Na Vigésima oitava semana do Tempo Comum, no Evangelho de Marcos, um jovem se aproximou de Jesus e perguntou: Bom Mestre, o que devo fazer para ganhar a vida eterna? (Mc 10,17).

Uma pergunta que ecoou pelos séculos. Todos nos aproximamos de Jesus com ela. Seguimos pelo mundo sustentados por esta única esperança, de um dia sermos acolhidos na eternidade.

Entretanto, entre o desejo e a concretização do desejo residem muitas coisas.

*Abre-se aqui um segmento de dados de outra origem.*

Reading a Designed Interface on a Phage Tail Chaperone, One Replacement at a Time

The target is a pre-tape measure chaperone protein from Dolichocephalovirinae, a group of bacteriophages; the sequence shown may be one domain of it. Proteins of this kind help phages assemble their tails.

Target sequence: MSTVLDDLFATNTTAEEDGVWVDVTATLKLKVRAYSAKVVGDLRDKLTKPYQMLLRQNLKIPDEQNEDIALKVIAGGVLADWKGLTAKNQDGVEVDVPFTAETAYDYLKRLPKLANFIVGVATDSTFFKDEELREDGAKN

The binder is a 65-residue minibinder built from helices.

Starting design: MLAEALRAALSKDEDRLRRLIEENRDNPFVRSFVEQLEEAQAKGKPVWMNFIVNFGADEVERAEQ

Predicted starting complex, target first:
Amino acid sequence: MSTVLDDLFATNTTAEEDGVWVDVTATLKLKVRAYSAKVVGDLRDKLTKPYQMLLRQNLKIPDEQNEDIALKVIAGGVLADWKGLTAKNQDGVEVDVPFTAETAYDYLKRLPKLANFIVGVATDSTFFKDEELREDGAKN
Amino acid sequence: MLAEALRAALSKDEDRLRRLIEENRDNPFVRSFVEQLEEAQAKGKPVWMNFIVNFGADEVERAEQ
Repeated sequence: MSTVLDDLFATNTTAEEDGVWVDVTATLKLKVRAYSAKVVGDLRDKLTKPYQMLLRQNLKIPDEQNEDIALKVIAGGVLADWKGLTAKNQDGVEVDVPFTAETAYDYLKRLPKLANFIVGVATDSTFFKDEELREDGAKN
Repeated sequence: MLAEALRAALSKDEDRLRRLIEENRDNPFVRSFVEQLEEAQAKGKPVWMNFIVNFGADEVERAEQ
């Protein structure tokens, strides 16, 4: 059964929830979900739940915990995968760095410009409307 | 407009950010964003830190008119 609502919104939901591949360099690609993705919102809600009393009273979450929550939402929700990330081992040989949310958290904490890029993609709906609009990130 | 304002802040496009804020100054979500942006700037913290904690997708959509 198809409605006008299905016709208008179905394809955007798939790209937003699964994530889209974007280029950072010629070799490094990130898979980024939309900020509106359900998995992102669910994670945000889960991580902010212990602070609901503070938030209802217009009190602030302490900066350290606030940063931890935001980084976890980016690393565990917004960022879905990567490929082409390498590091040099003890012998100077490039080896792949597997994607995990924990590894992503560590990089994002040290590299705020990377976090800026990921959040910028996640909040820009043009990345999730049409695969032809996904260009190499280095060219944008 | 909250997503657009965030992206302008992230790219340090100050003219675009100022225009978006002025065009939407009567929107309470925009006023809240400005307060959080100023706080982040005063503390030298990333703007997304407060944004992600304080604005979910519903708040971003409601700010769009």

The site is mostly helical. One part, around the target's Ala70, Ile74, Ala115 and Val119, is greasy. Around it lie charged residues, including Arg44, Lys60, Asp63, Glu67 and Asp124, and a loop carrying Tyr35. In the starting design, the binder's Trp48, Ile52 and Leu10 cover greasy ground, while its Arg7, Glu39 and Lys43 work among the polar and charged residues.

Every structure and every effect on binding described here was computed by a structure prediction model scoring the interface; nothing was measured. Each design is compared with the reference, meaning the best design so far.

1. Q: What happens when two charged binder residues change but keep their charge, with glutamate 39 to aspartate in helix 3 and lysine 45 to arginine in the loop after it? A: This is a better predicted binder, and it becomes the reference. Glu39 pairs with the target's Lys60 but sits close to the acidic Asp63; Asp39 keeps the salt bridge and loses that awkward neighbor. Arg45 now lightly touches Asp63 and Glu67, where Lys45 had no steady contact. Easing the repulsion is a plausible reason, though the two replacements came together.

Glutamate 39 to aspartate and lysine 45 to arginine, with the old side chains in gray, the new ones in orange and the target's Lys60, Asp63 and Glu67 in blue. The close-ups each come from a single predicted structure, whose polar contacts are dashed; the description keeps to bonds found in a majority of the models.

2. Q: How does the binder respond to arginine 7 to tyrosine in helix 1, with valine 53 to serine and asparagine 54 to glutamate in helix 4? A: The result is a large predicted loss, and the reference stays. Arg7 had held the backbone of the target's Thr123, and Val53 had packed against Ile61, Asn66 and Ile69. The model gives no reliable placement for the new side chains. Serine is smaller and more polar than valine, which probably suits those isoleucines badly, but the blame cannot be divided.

É possível iludir-se com uma vida perfeita, e nada é mais danoso e prejudicial para a dinâmica do Evangelho e do Reino que esta extasia de si mesmo. A autocontemplação é sempre fruto de um egoísmo arraigado no recôndito mais sombrio da alma.

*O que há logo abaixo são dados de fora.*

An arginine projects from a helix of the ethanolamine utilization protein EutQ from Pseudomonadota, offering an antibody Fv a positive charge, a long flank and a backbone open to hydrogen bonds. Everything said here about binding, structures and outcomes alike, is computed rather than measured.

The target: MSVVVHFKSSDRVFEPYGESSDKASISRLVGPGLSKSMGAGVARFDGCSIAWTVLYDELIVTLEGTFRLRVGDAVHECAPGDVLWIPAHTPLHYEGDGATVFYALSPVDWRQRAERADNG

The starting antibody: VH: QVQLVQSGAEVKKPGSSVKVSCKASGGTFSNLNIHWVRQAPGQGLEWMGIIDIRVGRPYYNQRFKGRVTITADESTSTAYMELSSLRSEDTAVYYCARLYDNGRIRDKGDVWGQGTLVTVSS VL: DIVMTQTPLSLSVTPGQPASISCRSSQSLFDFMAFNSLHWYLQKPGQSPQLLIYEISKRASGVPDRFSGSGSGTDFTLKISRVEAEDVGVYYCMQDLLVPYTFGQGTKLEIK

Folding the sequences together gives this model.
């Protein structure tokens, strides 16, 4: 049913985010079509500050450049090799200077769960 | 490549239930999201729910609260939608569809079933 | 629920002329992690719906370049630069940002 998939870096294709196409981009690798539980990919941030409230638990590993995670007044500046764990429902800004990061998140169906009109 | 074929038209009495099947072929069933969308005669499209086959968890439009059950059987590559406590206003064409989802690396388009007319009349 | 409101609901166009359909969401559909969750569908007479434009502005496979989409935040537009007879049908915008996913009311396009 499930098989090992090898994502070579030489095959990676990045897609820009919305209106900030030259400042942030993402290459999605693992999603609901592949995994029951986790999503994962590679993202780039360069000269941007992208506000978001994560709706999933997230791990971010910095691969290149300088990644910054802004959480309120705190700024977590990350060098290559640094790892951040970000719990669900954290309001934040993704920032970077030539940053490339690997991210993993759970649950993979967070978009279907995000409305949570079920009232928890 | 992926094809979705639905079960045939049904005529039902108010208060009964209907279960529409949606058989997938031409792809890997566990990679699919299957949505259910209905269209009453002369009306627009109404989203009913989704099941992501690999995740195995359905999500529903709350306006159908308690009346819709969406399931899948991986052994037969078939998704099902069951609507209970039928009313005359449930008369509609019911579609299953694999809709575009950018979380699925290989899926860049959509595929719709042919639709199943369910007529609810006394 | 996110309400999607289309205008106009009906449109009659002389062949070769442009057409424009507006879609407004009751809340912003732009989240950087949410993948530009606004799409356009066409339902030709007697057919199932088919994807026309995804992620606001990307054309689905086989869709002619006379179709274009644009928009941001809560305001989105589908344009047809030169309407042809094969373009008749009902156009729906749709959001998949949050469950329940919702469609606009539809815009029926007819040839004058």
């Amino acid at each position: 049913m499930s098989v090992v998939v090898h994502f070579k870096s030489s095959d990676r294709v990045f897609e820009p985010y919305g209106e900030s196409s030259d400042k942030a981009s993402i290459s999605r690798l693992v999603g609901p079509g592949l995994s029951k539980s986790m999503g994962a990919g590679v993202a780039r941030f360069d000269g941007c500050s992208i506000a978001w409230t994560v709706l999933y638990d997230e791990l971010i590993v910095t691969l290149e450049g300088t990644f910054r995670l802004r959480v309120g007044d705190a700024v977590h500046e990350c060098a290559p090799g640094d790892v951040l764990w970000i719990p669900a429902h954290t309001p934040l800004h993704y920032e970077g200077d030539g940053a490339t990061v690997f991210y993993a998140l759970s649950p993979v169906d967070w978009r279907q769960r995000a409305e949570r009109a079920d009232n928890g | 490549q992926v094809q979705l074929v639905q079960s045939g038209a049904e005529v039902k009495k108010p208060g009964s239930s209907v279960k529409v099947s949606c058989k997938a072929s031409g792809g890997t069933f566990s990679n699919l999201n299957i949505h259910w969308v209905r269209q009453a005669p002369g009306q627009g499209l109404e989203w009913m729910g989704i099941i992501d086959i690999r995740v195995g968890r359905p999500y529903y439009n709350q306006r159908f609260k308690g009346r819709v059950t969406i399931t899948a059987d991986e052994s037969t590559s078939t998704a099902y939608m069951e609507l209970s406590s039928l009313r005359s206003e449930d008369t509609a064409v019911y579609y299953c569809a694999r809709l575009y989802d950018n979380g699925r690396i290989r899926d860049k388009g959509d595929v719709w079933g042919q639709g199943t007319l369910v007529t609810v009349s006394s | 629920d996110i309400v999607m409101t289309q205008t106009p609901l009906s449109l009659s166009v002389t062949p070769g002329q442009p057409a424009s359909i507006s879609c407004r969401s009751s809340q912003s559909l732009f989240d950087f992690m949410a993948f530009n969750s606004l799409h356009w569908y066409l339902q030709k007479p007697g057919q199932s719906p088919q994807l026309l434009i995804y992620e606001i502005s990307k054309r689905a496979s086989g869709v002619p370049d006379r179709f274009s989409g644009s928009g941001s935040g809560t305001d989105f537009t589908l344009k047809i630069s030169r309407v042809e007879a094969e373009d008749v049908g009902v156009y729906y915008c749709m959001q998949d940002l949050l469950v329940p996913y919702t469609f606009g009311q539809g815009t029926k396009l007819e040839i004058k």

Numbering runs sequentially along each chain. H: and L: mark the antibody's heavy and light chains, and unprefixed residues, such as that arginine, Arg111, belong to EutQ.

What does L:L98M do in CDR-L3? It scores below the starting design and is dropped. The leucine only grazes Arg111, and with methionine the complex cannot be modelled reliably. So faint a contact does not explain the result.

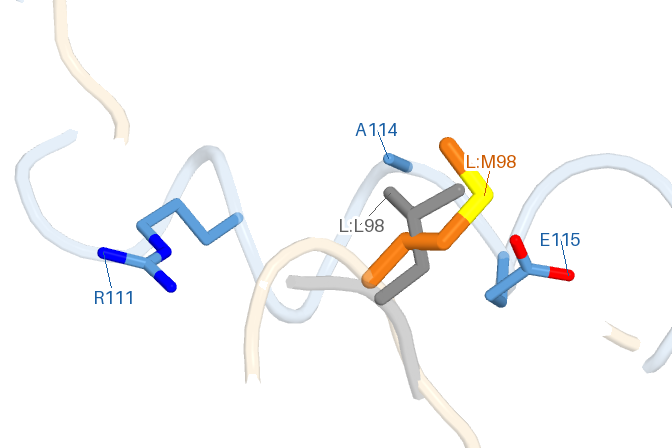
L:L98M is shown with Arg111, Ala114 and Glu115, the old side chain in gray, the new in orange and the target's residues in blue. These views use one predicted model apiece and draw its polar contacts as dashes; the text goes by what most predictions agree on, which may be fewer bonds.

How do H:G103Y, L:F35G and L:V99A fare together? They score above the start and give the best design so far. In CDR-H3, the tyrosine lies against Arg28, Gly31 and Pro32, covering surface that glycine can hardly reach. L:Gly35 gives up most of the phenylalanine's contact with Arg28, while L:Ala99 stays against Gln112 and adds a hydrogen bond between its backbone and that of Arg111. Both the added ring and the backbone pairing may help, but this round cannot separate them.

Ao ser perguntado por Jesus o que já havia feito para alcançar a vida eterna, o jovem respondeu o que sabia, pois seguia os mandamentos desde a sua juventude.

Estes mandamentos, com os quais havia se acostumado, e em certo sentido lhe eram relativamente fáceis de serem observados, porque era rico, nunca haviam lhe questionado a partir de dentro.

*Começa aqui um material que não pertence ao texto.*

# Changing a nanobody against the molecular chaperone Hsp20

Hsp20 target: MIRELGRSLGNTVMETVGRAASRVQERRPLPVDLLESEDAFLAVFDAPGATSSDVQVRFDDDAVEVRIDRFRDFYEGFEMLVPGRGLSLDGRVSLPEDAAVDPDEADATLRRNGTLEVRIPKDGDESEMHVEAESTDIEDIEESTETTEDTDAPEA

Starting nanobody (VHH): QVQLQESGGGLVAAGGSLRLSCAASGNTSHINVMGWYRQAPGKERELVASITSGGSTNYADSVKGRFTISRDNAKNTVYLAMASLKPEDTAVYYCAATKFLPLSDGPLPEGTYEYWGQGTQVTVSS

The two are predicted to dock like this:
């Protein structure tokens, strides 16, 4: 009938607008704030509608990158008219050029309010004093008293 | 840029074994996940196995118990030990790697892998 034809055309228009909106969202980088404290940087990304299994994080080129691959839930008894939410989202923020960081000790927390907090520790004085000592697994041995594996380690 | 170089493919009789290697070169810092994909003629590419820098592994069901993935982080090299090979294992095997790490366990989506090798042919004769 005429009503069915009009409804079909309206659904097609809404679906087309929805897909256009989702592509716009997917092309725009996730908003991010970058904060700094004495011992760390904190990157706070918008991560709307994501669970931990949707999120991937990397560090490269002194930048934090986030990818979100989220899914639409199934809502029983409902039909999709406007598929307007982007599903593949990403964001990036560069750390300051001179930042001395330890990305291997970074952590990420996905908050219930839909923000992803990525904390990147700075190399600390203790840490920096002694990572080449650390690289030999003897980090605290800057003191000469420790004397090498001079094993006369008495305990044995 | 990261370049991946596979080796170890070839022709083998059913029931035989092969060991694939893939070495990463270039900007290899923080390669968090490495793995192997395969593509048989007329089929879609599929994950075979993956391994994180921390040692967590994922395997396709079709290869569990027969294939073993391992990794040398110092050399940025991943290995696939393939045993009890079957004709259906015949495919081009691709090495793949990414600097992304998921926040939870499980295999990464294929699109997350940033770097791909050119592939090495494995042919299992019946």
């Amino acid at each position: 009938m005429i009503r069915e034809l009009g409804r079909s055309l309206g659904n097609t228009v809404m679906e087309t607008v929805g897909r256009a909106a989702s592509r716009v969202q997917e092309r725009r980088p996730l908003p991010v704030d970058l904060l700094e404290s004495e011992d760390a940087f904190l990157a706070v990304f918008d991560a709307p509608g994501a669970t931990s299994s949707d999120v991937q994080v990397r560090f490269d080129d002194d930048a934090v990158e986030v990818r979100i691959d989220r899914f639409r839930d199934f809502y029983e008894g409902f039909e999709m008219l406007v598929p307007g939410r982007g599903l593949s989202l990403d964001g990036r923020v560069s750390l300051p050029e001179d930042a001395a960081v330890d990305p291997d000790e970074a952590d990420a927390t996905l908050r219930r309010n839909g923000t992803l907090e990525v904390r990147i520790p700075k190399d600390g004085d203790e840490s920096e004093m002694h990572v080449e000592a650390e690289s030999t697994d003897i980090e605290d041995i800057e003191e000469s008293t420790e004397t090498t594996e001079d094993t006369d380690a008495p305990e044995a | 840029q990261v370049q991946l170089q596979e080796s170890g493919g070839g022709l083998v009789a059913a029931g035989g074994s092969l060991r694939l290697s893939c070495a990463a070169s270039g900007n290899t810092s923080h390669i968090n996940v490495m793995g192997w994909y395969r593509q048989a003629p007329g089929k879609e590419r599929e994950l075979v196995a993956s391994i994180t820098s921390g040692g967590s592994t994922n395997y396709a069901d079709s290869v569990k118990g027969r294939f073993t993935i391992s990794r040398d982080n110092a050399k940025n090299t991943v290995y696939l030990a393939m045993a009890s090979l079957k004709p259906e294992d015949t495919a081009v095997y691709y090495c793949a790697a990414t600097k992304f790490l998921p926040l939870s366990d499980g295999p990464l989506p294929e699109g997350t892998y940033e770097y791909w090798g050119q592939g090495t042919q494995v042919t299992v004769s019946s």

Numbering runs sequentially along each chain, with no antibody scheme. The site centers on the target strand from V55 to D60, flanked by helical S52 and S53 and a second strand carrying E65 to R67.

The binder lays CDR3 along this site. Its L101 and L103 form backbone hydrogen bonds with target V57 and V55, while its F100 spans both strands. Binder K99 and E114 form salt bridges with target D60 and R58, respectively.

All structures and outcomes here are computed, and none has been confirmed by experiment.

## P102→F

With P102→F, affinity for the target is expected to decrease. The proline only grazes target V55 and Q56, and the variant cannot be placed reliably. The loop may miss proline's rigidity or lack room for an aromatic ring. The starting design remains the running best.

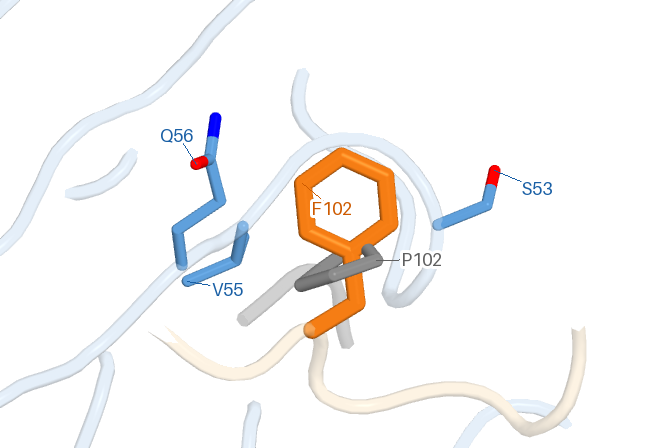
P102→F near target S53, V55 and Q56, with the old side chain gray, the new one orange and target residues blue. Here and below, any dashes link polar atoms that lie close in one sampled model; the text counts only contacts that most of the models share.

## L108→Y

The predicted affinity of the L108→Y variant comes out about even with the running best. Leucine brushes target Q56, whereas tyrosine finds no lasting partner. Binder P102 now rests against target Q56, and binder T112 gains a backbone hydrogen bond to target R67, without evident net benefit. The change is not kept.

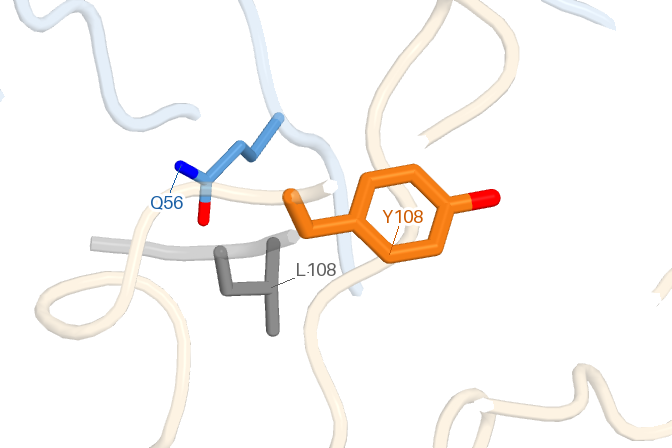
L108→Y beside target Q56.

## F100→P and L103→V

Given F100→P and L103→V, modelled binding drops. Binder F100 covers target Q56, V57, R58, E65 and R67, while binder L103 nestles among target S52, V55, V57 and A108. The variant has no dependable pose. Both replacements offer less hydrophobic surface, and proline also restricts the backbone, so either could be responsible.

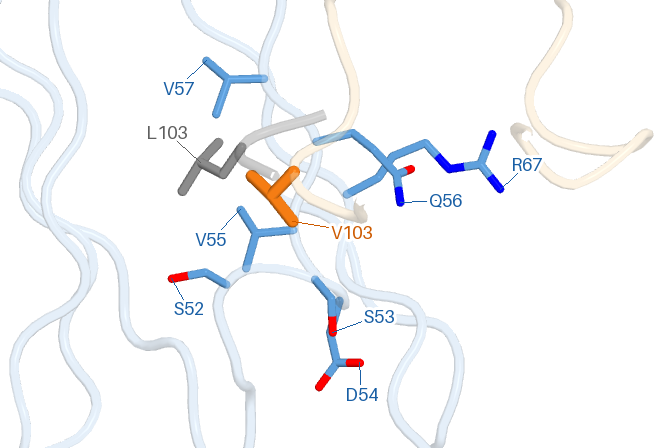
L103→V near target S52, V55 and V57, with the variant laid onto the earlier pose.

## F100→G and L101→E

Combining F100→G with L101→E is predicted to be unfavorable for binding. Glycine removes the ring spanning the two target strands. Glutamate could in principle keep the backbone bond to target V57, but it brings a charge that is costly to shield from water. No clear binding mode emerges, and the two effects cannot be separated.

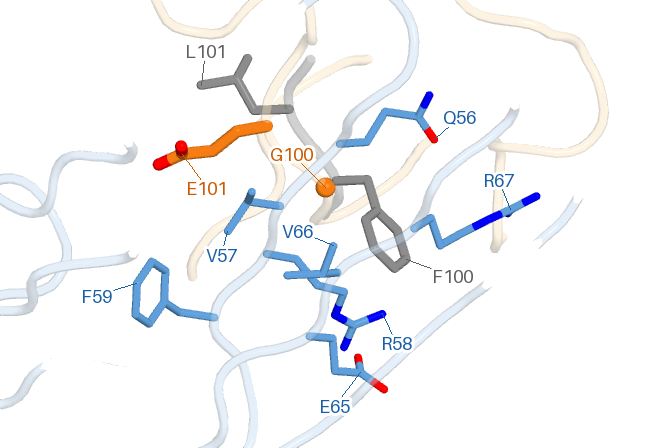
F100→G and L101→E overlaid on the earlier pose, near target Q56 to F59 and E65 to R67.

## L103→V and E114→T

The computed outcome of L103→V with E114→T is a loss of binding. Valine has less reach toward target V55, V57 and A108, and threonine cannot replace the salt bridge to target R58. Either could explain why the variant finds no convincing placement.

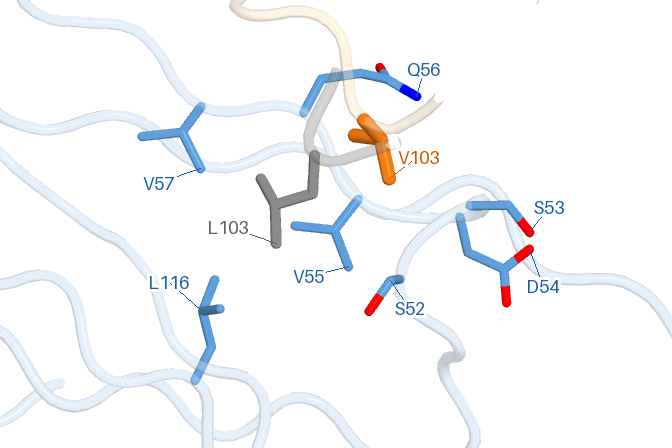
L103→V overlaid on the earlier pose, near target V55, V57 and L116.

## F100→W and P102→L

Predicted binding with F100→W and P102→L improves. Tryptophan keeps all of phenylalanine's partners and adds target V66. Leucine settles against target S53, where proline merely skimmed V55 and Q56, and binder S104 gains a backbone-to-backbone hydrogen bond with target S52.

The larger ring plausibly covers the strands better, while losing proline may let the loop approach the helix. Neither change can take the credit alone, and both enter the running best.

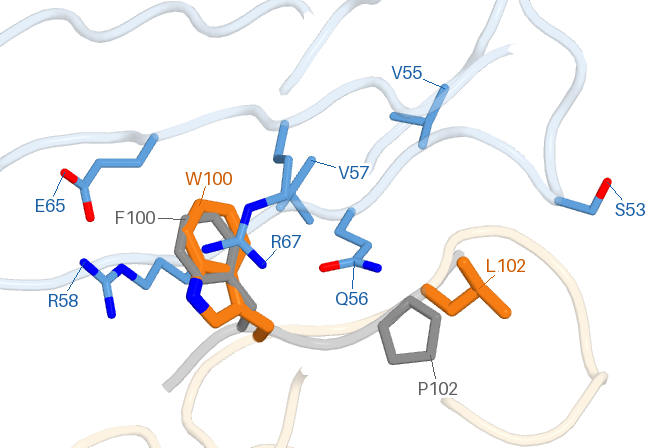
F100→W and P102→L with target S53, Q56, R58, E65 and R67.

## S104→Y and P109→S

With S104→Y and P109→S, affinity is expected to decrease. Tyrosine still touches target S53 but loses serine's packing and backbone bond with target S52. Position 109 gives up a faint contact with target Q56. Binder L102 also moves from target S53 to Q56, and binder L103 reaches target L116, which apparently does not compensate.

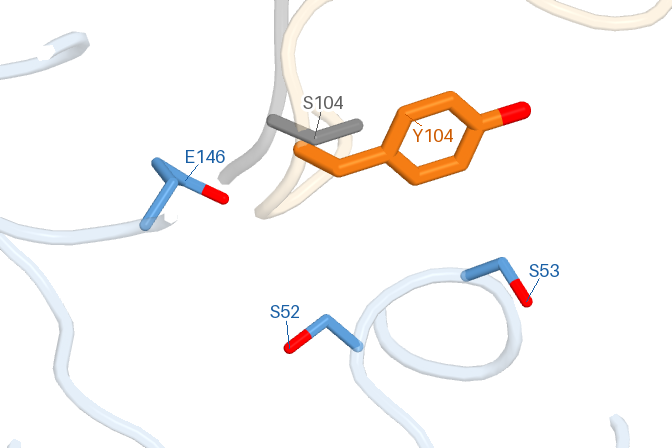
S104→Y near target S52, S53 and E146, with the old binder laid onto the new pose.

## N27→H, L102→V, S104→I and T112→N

O seu aproximar-se de Jesus não foi sincero. Ele esperava ter a sua conduta validada e voltar para casa feliz! Esperava ser elogiado, mas se decepcionou quando Jesus lhe disse que não era suficiente apenas viver os mandamentos, era preciso mais.

Jesus não transige quanto aos princípios. Ele mesmo já havia dito aquilo que foi o maior escândalo para os judeus ao afirmar: “ouvistes o que está escrito, mas eu vos digo” (Mt 5).

O que estava escrito era uma referência direta a Moisés e as leis. Um famoso rabino estadunidense, Jacob Neusner, falecido em 2016, em seu livro, Um Rabino conversa com Jesus, expõe a essa fissura recorrente entre o judaísmo e o cristianismo.

Em seu diálogo imaginário com Jesus, Neusner concorda com quase tudo que o Mestre lhe diz. Concorda com os ensinamentos sobre o amor ao próximo e evolui num diálogo bastante promissor, envolvendo inclusive o modo cristão de rezar e a veneração à Virgem Maria.

Neusner, contudo, reconhece que têm um ponto de inflexão quando Jesus afirma, “ouvistes o que está escrito, mas eu vos digo”!  A este ponto, o Rabino, melancolicamente, despede-se de Jesus, desejando-lhe boa sorte e afirmando que Jesus não era maior que Moisés. Exatamente aqui reside o mistério do discipulado que, tanto aquele Jovem, quanto Neusner, não foram capazes de colher, e é o principal para nós: Jesus é maior que Moisés. Ele nunca escondeu isso, e nós nunca duvidamos.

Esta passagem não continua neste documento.